Escalate a stale ticket
"Recap this ticket, recalculate the priority, post an escalation note listing what's been tried, move it to the Escalations board, and assign it to Diego."
Close out a job
"Log 45 minutes as the resolution with a summary of the fix, post an internal note with the troubleshooting steps, run a recap, send the client a thank-you, and set the status to closed."
Schedule an on-site
"Book me on this ticket Thursday 9–11am, send the client a scheduling link to confirm, and post an internal note about site access requirements."
Mass response to an outage
"Find all open tickets mentioning the mail server outage, move them to the Outage board, and post the same internal note on each." (and later: "close them all with a resolution note")
Document the fix (Notion connected)
"Turn this ticket's resolution into a runbook page in our Notion database, and post an internal note linking to it."
Flag an at-risk client (Zapier connected)
"Show me Acme's negative-sentiment tickets from this month, then trigger the At-Risk Client Zap to alert the CSM channel."

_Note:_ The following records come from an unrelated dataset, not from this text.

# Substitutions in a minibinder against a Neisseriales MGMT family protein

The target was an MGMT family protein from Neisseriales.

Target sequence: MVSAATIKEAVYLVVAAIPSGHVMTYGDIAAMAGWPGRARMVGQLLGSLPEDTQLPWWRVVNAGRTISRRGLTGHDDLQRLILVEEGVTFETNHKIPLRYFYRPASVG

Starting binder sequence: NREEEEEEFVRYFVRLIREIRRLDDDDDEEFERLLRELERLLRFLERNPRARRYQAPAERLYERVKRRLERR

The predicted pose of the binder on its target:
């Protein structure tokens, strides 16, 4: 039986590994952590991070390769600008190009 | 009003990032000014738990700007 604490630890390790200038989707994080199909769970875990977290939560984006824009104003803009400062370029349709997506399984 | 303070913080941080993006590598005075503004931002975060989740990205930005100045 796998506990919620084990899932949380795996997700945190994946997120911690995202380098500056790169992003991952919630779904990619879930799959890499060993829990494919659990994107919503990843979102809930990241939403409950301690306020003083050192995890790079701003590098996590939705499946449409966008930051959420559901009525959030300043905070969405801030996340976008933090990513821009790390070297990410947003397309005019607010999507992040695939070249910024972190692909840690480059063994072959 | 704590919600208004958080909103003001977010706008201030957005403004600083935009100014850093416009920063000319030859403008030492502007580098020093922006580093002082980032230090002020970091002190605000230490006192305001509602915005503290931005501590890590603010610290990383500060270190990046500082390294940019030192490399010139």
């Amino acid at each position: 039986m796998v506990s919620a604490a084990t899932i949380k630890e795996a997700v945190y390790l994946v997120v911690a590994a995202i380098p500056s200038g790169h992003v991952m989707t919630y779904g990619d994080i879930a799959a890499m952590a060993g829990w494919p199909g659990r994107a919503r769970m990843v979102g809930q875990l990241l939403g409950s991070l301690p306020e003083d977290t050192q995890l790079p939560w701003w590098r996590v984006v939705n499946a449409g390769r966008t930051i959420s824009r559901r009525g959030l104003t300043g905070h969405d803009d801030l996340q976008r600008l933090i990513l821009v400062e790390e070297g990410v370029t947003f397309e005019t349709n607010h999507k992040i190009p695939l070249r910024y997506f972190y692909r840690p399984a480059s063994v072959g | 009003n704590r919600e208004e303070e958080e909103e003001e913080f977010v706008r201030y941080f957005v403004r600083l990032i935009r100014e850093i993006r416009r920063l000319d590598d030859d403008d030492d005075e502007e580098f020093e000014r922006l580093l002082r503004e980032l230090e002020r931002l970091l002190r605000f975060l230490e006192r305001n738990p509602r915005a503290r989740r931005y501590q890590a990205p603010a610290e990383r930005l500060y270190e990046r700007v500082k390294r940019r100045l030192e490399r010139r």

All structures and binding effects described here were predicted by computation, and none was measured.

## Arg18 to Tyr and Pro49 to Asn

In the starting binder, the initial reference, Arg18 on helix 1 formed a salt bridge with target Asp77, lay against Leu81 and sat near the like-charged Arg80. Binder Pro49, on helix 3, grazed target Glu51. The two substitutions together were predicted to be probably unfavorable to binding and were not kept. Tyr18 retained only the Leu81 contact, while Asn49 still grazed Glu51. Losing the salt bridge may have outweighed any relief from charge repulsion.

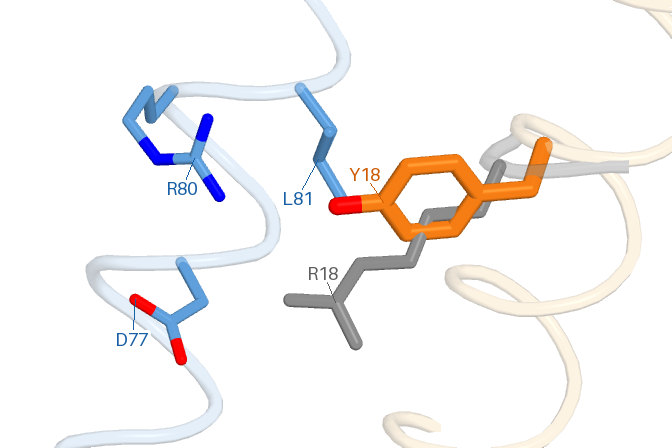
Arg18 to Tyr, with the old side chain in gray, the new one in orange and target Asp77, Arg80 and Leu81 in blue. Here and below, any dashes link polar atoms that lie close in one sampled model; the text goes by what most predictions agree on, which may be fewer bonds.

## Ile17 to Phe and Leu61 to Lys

Good to know (limits that matter)
- Mass actions are bounded — about 30 steps per request, searching across the newest ~500 tickets. For huge batches, work in chunks.
- Scheduling lands on the Planner and your PSA dispatch calendar
- Voice input/dictation shines on long requests — dictating a multi-step workflow is often faster than typing it.
Confirming actions
When Super Magic is about to change something, it stops and shows a Confirm action card:
- What it will do — in plain language ("Create ticket: 'Printer offline in accounting'")
- Which action — the exact tool, shown as a tag
- Every detail — each value it will use, listed line by line
Nothing happens until you click Confirm. Click Cancel and the action is discarded — no half-steps.
After you confirm, the change is applied to the ticket and recorded under your name, just as if you'd done it by hand. If you don't see the change in an open ticket view right away, refresh the view.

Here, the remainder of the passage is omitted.